Insofern ist The Melody At Night, With You ebenso konsequent wie ungewöhnlich. Einerseits widmet sich der inzwischen 54jährige Pianist und Komponist aus Allentown, Pennsylvania, auf seinem Solo-Album bekannten Melodien des Great American Songbook, die er im vergangenen Winter mit kammermusikalischer Intimität in seinem Studio in New Jersey archiviert hat. Auf der anderen Seite aber verzichtet er auf die früheren Demonstrationen pianistischer Artistik.
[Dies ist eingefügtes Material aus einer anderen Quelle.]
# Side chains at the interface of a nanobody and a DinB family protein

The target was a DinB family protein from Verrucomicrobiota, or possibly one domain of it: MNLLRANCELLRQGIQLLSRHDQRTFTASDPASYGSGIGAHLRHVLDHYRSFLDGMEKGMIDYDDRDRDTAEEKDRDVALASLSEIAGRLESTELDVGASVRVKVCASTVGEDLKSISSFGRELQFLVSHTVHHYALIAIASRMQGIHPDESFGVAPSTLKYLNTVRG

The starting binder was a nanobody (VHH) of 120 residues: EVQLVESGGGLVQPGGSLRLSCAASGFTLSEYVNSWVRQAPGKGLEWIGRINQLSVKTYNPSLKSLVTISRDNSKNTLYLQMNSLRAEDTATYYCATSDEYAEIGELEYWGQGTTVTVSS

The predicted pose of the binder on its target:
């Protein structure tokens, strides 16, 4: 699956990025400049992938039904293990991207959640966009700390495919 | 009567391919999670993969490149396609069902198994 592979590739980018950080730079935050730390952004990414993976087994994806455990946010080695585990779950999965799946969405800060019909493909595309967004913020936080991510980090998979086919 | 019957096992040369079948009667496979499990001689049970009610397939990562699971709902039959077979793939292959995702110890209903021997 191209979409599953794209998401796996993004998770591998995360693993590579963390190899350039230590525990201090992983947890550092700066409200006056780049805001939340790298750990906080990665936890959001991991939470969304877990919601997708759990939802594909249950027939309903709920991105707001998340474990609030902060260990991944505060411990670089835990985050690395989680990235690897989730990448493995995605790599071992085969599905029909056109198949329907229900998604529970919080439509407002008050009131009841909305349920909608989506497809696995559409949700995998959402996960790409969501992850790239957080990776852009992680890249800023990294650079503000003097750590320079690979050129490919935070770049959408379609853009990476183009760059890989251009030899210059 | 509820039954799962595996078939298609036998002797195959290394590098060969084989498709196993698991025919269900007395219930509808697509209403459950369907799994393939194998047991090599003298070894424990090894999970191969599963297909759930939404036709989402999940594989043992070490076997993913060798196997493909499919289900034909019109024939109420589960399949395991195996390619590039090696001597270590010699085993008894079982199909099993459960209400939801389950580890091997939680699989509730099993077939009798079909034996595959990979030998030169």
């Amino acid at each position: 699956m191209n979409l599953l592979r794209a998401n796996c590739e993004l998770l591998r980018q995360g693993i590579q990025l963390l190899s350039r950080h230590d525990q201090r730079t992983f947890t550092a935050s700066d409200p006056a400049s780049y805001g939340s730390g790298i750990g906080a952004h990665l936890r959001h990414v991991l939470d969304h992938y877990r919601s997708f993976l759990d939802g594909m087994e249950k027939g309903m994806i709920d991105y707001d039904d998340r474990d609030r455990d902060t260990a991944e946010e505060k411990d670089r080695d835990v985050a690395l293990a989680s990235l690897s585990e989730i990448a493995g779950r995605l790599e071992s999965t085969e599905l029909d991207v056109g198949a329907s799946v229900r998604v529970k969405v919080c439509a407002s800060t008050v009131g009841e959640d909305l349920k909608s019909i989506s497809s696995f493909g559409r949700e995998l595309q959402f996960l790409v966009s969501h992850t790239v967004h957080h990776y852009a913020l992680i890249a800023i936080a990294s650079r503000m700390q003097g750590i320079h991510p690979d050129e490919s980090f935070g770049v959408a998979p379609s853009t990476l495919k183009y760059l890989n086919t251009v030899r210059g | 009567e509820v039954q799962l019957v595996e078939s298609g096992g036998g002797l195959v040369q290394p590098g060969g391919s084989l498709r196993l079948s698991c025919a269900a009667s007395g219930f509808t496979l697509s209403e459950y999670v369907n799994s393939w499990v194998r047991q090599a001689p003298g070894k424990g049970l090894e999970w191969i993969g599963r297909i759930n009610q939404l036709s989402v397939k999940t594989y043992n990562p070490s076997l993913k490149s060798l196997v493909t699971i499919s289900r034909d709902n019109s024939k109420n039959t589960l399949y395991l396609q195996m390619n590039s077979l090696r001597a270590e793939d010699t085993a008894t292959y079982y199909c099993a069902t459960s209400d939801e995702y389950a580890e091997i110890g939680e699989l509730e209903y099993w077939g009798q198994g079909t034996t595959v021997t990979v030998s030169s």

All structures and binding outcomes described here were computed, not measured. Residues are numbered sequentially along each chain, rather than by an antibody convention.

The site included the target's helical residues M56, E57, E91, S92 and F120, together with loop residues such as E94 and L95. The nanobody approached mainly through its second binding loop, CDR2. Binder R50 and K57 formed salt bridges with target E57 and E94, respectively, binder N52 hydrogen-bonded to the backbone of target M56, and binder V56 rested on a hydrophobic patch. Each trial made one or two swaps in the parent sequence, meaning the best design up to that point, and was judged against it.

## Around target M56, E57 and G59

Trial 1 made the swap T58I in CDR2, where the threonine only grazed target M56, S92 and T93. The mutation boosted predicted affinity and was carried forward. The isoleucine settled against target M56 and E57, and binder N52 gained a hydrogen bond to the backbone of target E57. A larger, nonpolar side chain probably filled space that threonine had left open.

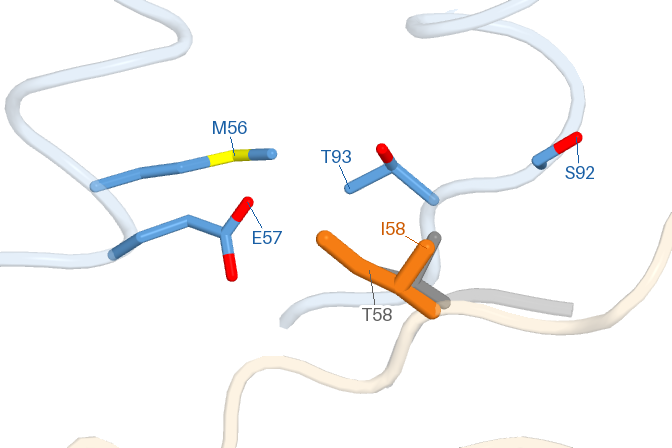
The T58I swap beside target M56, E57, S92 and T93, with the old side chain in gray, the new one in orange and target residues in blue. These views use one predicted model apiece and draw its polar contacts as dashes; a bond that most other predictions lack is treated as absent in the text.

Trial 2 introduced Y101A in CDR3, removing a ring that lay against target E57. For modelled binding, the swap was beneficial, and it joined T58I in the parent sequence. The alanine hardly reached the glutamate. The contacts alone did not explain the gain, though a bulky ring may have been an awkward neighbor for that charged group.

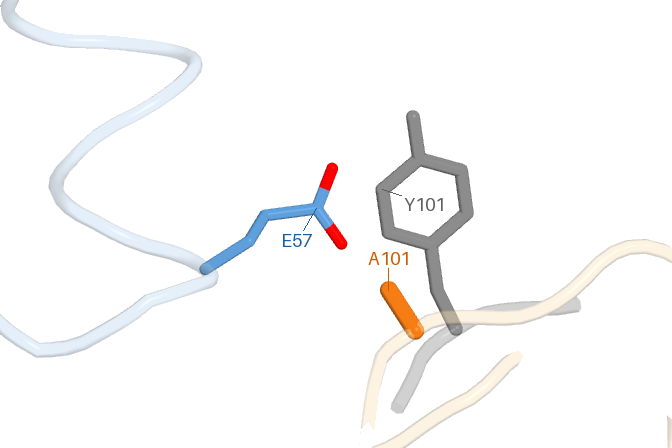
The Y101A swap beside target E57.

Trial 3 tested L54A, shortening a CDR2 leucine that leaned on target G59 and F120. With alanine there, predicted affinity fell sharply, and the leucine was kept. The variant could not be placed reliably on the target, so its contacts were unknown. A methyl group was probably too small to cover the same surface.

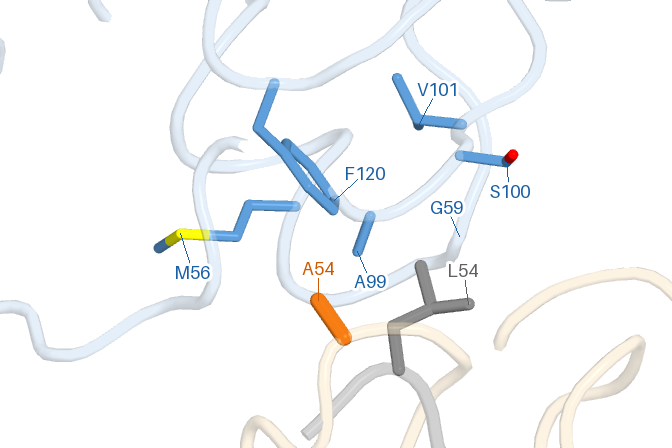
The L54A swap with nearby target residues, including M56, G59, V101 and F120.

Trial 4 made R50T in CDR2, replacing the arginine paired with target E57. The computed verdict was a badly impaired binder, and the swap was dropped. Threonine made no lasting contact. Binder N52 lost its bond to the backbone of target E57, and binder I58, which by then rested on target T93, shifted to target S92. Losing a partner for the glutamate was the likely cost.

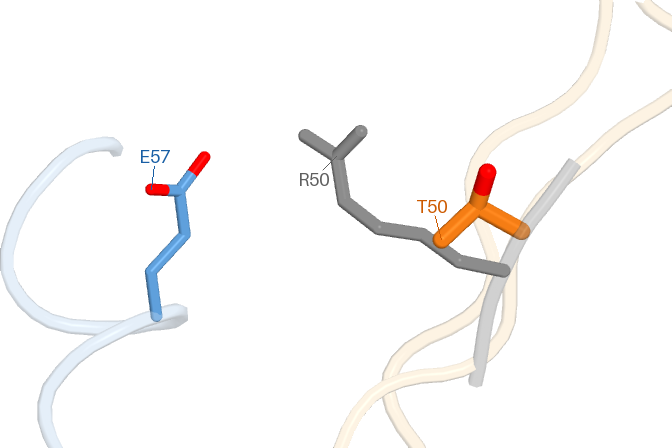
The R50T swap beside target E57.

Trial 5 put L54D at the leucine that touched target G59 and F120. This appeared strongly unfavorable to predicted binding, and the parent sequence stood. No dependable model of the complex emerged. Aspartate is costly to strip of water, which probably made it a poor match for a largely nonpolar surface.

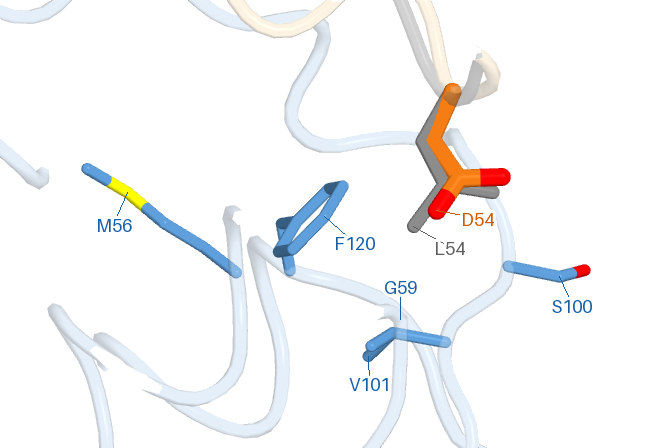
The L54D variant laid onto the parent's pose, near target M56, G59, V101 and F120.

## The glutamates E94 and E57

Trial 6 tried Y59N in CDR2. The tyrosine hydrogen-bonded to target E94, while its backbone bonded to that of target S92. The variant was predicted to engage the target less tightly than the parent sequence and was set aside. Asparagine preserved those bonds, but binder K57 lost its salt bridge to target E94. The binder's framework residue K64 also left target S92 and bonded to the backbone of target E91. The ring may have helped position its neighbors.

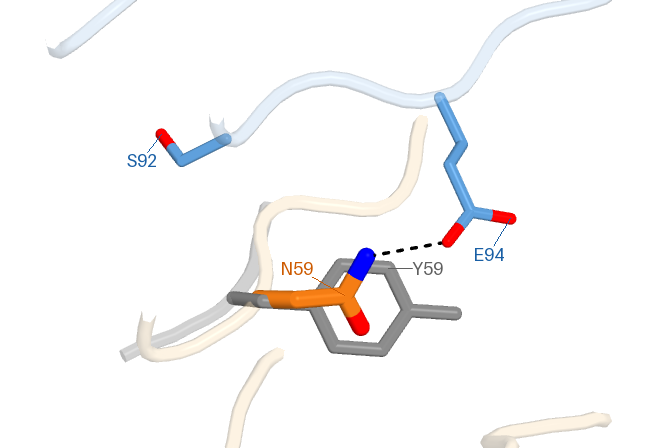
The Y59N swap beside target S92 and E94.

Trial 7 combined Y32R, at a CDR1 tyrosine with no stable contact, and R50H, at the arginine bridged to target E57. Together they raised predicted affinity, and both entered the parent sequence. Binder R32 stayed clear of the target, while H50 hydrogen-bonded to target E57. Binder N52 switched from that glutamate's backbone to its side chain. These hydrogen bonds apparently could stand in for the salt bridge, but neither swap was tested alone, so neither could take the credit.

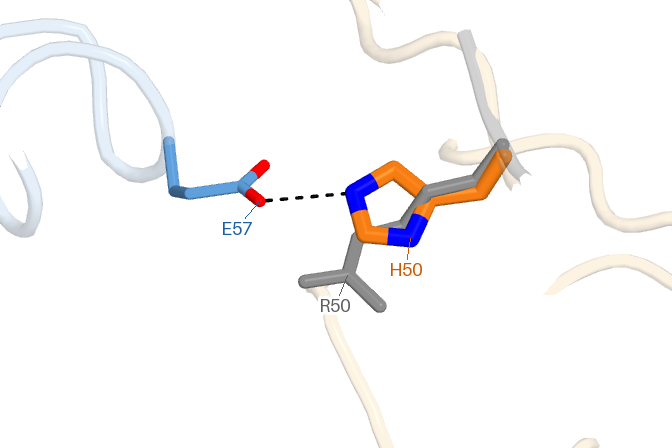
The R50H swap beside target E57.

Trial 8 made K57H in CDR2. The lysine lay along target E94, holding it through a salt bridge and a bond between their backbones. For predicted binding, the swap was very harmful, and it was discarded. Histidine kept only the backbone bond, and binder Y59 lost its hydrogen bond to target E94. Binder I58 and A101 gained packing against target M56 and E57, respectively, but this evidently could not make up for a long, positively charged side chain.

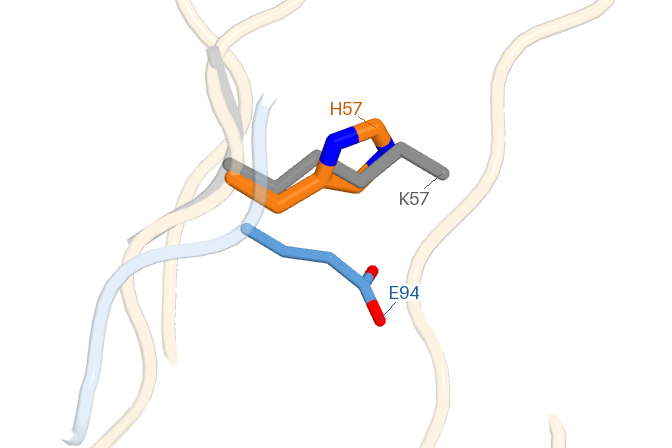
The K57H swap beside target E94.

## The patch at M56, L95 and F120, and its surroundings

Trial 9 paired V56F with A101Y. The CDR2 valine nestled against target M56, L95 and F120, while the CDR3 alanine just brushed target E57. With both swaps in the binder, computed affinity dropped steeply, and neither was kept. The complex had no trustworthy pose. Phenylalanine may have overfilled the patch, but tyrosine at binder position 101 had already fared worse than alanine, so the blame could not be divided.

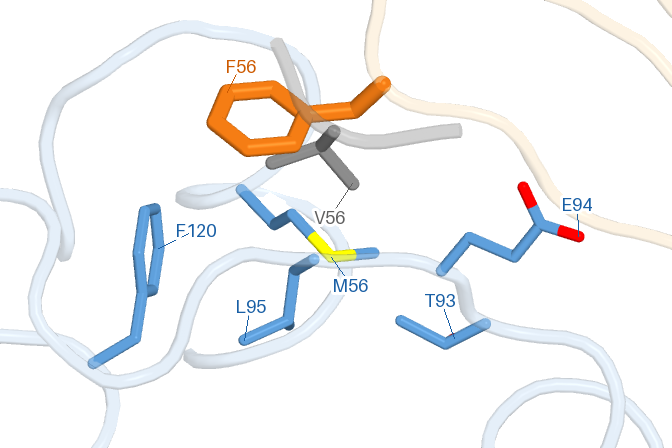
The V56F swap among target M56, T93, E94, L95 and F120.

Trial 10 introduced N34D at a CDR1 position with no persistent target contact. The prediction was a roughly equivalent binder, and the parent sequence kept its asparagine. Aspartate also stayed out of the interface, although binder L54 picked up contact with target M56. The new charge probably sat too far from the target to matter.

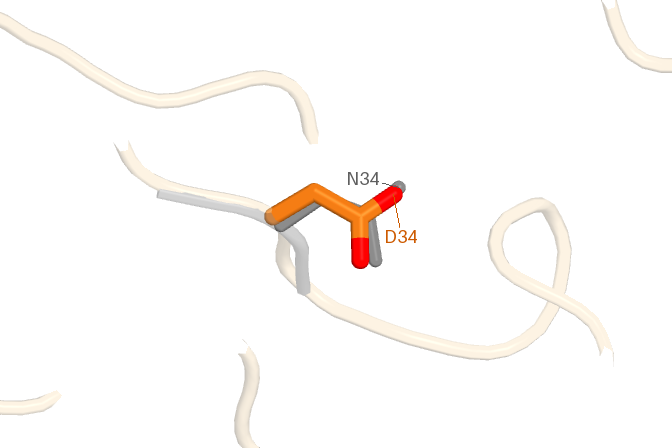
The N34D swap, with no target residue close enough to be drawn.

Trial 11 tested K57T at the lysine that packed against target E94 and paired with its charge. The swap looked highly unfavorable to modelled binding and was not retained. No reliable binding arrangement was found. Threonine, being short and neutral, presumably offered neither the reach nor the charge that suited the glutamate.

Seine Gershwin- oder Jerome Kern-Impressionen sind verhaltene Meditationen, die mit quasi-klassischer Transparenz und pointierter Detailfreude die wirkungsvolle Reduktion der musikalischen Vorlagen ausloten. So entsteht eine Sammlung zehn feinsinniger Albumblätter, die Jarrett als geläuterten Modernisten präsentiert. Denn die frühere Redundanz der Töne verwandelt sich in eine komprimierte Klangaussage und der Heißsporn der Improvisation wird zum Verehrer der Klarheit. Das beste Jarrett-Album seit langem. --Ralf Dombrowski

Rezension

Sehr eigen: Keith Jarrett verzichtet darauf, George Gershwins "I Loves You Porgy" als Ausgangspunkt zu einem furiosen Feuerwerk zu nehmen. Der Piano-Virtuose spielt die Melodie, flicht gerade mal einige Töne mit der linken Hand ein, die eher unterstützen als begleiten, mehr passiert nicht. So klangschön, langsam und reduziert hat schon lange keiner mehr den modernen Opern-Klassiker zum Klingen gebracht. Ähnlich langsam und bedächtig gestaltet Jarrett alle zehn Standards auf seiner Solo-CD. Wie die Dichter der japanischen Haikus holt er die Quintessenz aus dem Thema - und drückt damit mehr aus, als die meisten großorchestralen Fassungen könnten. Ob diese Konzentration auf das Wesentliche Jarretts persönliches Schicksal widerspiegelt? Seit Herbst 1996 leidet das einstige Wunderkind am "chronic fatique syndrome", einem chronischen Ermüdungszustand. Monatelang konnte der Musiker nicht einmal üben. Inzwischen ist er dank intensiver ärztlicher Hilfe so weit, dass er sogar gelegentlich wieder auftreten kann. "The Melody At Night, With You" hat Jarrett seiner Frau Rose Anne gewidmet, eine Liebeserklärung in zehn Teilen, von denen jeder einzelne eine klingende Insel der Schönheit, Zärtlichkeit und Hoffnung ist.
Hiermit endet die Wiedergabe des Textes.